For the first quarter, analysts were expecting, on average, $5 million in sales. ARIAD posted $6.46 million in sales, and more importantly, there were more than 225 unique prescribers and more than 325 patients that were being treated with the drug. This shows a large number of physicians are already prescribing, which bodes well for future growth/sales. Furthermore, 65% of those physicians were community-based. ARIAD has expected large support from community oncologists and this shows that, despite a large number of prescribers, there is still room to grow.

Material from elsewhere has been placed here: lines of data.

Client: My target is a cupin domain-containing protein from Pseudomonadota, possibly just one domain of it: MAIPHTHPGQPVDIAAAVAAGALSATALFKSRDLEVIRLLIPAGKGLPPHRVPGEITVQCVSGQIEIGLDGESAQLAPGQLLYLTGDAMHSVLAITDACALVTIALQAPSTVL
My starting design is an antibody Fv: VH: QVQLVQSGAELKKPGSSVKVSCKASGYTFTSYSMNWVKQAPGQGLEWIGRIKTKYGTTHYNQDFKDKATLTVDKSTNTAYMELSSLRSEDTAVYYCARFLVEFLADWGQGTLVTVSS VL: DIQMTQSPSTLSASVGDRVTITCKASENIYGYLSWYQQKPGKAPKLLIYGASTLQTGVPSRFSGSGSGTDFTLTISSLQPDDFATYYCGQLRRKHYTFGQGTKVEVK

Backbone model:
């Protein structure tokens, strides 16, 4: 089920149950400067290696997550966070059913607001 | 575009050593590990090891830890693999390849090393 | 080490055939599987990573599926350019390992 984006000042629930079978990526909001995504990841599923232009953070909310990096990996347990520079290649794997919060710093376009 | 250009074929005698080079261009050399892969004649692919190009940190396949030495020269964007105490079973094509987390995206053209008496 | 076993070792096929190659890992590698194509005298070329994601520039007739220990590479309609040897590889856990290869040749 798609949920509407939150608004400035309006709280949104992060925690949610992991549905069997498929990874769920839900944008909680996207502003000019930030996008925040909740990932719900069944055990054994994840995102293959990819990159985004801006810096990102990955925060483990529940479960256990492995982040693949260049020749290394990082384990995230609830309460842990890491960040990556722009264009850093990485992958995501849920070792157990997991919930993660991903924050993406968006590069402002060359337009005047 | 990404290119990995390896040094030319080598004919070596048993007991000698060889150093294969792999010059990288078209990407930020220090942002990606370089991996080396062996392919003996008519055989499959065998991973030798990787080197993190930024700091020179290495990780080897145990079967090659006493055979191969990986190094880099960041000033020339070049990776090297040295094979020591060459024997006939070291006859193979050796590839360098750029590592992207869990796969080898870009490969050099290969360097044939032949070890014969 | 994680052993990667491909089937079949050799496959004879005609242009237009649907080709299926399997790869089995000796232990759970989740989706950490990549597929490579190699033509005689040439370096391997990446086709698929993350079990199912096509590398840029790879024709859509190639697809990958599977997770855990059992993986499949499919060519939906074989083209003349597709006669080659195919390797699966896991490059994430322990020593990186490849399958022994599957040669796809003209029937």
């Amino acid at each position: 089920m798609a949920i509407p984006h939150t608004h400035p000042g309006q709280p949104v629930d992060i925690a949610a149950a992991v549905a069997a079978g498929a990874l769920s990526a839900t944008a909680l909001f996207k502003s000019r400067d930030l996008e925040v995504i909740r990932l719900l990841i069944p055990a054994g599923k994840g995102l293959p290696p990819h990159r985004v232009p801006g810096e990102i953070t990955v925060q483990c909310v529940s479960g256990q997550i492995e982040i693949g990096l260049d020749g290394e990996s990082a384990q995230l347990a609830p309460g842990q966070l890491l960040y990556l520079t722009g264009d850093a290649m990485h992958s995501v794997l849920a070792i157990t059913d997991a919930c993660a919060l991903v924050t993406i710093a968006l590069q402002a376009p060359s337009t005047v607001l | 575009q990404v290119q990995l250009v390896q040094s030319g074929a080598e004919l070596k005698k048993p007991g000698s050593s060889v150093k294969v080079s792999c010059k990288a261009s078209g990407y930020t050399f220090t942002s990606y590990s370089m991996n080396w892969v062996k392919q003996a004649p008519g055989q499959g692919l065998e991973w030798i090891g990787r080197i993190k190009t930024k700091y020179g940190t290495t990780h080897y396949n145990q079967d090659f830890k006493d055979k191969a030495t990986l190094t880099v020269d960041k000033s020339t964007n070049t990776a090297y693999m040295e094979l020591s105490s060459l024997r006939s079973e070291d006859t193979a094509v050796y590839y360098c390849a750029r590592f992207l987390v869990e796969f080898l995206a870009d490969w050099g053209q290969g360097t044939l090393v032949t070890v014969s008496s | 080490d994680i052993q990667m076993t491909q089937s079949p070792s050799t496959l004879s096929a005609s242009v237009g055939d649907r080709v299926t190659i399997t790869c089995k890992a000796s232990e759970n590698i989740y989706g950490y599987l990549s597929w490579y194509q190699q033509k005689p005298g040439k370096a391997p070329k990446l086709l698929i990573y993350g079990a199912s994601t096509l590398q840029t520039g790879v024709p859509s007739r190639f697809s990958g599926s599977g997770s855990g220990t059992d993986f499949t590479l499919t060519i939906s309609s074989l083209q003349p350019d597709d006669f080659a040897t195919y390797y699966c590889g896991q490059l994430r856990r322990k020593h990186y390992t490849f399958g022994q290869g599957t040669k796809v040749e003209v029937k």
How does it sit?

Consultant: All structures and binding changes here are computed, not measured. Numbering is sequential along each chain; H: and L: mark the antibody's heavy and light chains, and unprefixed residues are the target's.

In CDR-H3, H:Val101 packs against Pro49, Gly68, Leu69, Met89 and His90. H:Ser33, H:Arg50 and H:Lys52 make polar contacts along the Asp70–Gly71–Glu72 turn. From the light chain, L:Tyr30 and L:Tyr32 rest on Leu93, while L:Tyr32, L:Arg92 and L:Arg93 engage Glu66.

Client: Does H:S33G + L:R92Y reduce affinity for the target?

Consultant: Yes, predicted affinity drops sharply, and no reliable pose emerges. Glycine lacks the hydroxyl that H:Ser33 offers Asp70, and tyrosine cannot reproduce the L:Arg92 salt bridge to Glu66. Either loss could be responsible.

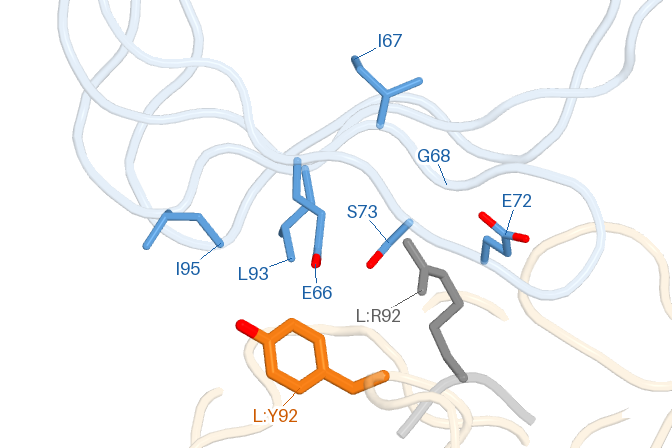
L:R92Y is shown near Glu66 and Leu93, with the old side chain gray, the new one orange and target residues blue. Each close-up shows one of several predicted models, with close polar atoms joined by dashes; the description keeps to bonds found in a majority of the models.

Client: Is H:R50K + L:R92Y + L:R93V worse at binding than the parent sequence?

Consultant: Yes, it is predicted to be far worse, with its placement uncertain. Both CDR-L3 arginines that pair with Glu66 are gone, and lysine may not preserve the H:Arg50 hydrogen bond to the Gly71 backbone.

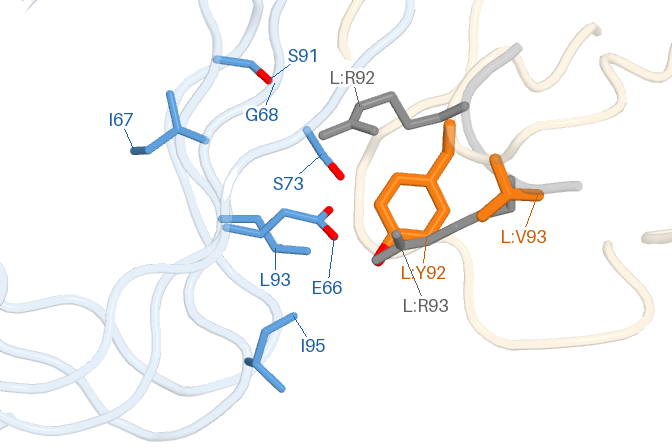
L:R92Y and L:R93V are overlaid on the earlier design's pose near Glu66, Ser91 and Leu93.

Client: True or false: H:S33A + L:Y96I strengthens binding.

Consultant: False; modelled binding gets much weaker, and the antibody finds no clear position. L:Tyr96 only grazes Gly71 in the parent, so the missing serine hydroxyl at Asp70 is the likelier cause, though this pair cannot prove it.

In my opinion, the early success of Iclusig is incredible, although the company still has a lot of work in order to reach blockbuster status. Overall I am highly impressed, and with the stock's recent loss I think the stock is a buy. The company still has trials in Europe and Japan along with studies to expand the product's use; hence sales growth should remain progressive. I will say that with the company losing $64.7 million in the quarter, it will have to get costs under control and manage its $400 million in cash, cash equivalents, and marketable securities very closely. However, I think most investors realize that launching a product of this size is not cheap, and that losses should be temporary.

Conclusions

Both Santarus and ARIAD Pharmaceuticals posted earnings that exceeded Wall Street's expectations. The companies are at different stages of development, yet investors should be satisfied with the early progress from these two product launches. In my opinion, investors should watch both stocks very closely in the coming months. Santarus saw large gains following its report, with Uceris data being kept from the public eye. Meanwhile everyone was watching ARIAD's product with immense interest. Overall, I give both companies an "A" and expect more improvements in future quarters.